Professor Lord Robert Winston, head of the fertility unit at Hammersmith Hospital in west London, said the creation of Dolly, grown from cells taken from an adult sheep at the Roslin Institute in Edinburgh, was "a stunning achievement of British science" and accused the media of sensationalising the implications and ignoring the "huge potential" of the experiment.

He argued in an article in the British Medical Journal that research into cloning by nuclear transfer - in which the genetic information is taken from one cell and put into an emptied egg cell - was of "immense clinical value".

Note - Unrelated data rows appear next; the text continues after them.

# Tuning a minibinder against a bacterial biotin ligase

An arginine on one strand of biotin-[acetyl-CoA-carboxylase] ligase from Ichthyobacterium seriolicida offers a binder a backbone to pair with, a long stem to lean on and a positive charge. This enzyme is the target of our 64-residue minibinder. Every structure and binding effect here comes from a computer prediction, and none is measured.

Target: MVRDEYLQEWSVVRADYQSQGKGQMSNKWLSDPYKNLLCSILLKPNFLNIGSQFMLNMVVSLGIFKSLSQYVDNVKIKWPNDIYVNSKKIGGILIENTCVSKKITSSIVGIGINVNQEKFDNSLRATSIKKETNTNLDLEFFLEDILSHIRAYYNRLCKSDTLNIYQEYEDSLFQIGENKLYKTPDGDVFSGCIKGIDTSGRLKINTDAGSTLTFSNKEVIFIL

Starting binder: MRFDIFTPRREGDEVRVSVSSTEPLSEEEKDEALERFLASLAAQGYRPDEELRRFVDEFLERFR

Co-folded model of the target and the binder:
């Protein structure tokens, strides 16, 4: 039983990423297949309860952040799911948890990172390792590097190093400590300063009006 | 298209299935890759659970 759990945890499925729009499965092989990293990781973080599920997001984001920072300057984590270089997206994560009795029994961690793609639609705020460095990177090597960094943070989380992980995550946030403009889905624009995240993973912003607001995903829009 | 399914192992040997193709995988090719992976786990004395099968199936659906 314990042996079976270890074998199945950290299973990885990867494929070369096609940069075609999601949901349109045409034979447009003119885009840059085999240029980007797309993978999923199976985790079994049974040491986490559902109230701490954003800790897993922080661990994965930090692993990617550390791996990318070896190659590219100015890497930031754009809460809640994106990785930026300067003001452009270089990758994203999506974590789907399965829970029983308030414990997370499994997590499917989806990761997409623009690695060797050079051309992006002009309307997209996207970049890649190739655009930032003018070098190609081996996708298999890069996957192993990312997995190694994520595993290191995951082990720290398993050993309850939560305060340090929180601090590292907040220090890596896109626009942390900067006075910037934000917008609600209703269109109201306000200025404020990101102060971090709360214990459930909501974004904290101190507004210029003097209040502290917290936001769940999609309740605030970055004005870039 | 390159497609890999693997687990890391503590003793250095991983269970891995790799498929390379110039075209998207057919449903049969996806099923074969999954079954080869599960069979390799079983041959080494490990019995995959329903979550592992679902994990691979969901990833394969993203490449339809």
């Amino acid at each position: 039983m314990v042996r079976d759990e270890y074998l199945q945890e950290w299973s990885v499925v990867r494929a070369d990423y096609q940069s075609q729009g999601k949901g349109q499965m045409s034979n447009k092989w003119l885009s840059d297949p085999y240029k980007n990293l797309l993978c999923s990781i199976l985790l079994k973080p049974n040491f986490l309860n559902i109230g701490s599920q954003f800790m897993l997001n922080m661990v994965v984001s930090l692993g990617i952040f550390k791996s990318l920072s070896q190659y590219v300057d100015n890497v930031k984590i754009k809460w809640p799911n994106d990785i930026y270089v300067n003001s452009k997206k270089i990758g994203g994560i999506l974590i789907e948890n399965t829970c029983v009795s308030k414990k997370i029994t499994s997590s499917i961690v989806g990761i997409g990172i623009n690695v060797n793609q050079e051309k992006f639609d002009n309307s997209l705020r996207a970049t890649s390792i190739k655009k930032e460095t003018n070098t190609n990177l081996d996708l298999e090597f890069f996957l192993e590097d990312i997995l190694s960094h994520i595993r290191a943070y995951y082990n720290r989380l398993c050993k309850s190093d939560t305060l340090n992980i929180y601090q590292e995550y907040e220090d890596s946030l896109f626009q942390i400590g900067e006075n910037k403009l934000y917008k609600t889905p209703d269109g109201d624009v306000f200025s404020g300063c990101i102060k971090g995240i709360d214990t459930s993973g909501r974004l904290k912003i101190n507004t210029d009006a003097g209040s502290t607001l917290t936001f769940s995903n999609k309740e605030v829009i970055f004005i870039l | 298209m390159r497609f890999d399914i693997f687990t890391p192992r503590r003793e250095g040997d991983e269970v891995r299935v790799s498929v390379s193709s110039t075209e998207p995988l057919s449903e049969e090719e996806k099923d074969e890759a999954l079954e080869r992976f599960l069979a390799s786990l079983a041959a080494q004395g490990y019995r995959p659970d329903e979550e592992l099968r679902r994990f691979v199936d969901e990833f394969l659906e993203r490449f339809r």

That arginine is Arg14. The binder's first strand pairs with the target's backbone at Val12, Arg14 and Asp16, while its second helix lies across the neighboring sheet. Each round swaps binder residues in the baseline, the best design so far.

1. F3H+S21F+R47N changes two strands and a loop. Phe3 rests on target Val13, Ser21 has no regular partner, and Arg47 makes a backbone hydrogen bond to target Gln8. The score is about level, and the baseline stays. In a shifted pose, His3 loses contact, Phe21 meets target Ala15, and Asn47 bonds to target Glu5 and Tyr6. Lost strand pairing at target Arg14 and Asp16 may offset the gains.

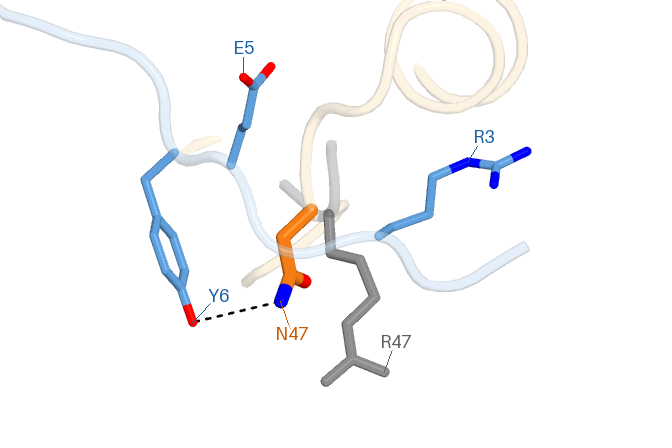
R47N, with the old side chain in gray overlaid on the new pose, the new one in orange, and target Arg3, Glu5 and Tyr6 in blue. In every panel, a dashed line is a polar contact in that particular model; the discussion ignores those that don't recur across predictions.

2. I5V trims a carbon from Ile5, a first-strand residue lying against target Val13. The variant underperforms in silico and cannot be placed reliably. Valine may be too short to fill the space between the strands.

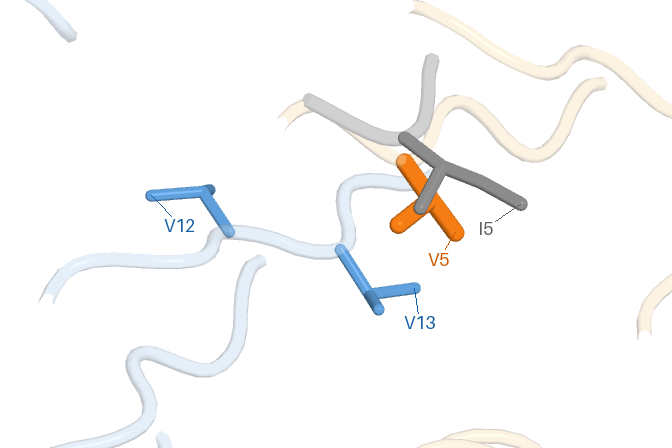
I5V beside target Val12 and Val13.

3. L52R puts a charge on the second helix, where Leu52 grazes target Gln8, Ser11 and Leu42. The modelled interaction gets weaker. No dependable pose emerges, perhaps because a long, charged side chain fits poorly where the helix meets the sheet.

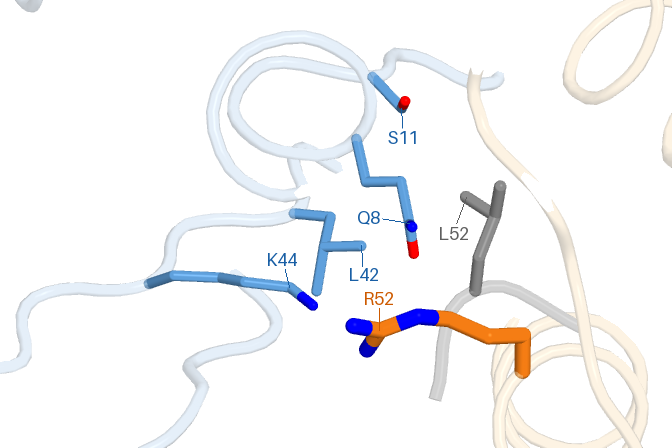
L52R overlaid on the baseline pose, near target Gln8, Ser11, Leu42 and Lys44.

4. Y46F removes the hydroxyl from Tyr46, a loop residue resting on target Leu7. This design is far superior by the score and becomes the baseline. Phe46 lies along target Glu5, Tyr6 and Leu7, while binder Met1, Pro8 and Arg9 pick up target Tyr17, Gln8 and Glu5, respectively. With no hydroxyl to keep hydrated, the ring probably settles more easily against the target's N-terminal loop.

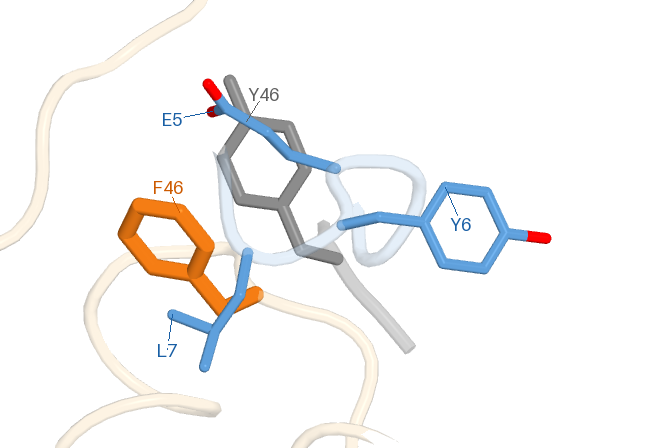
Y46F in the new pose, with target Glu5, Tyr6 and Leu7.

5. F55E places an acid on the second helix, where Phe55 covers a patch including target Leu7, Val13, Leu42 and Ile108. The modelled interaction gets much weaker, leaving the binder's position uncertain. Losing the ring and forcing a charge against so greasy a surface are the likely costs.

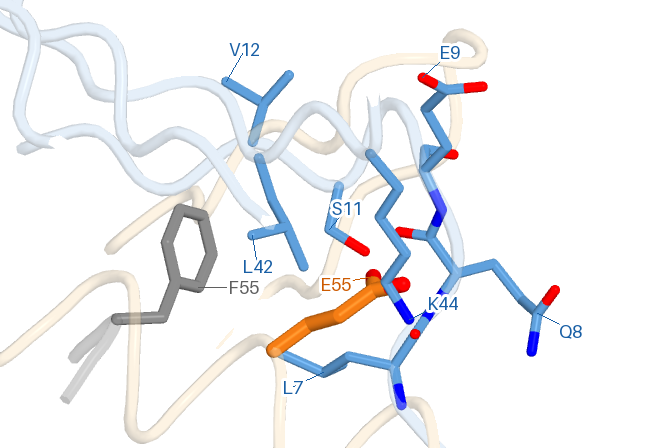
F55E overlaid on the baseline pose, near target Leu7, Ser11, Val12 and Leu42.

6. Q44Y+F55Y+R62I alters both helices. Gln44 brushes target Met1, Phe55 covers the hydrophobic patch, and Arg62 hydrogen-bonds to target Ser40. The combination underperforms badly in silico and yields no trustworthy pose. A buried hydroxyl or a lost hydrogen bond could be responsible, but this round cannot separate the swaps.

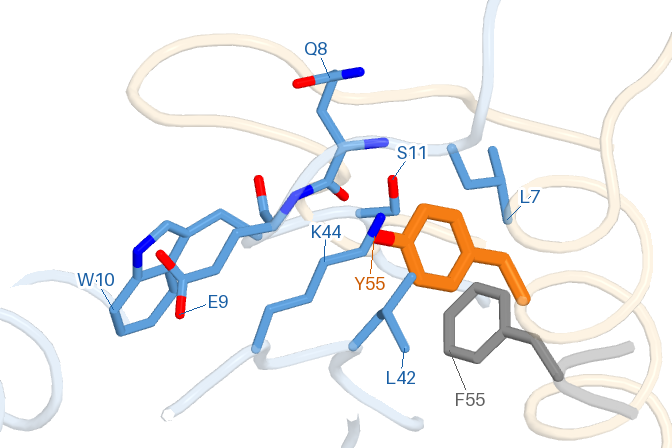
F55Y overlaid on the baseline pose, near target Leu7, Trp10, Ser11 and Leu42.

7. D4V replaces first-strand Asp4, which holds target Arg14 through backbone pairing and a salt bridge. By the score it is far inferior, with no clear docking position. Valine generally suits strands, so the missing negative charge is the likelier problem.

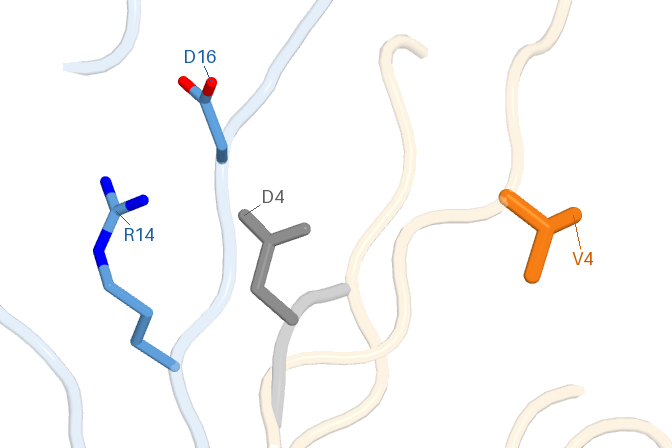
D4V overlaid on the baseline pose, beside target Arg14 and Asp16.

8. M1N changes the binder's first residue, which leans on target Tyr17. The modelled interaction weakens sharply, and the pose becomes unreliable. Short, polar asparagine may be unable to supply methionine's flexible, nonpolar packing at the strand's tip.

He said that while the current law in Britain possibly needed modification, it was adequate to regulate cloning. A total ban on human nuclear transfer, as has been called for by various politicians and religious groups, would have undesirable consequences, such as preventing the use of in vitro fertilisation and pre-implantation diagnosis in couples who were at risk of having children with serious inherited diseases.

Lord Winston wrote: "The production of Dolly should not be seen as a moral threat, but rather as an exciting challenge. To answer this good science with a knee-jerk political reaction, as did the US President Bill Clinton recently, shows poor judgement. "In a society which is still scientifically illiterate, the onus is on researchers to explain the potential good that can be gained in the laboratory."

Cloning research could lead to techniques for generating different types of tissue for transplantation, such as skin, blood and possibly nerve cells, which could be used for treating injuries, for bone marrow transplants and for treating degenerative conditions like Parkinson's disease, he said.

It might also provide new insights into the ageing process, and offer help to men who were unable to produce sperm. Cloning could also be useful in developing transgenic animals for the supply of human transplant organs - an idea which PPL, the company that helped to develop Dolly, said earlier this week it will pursue - and for preserving endangered species.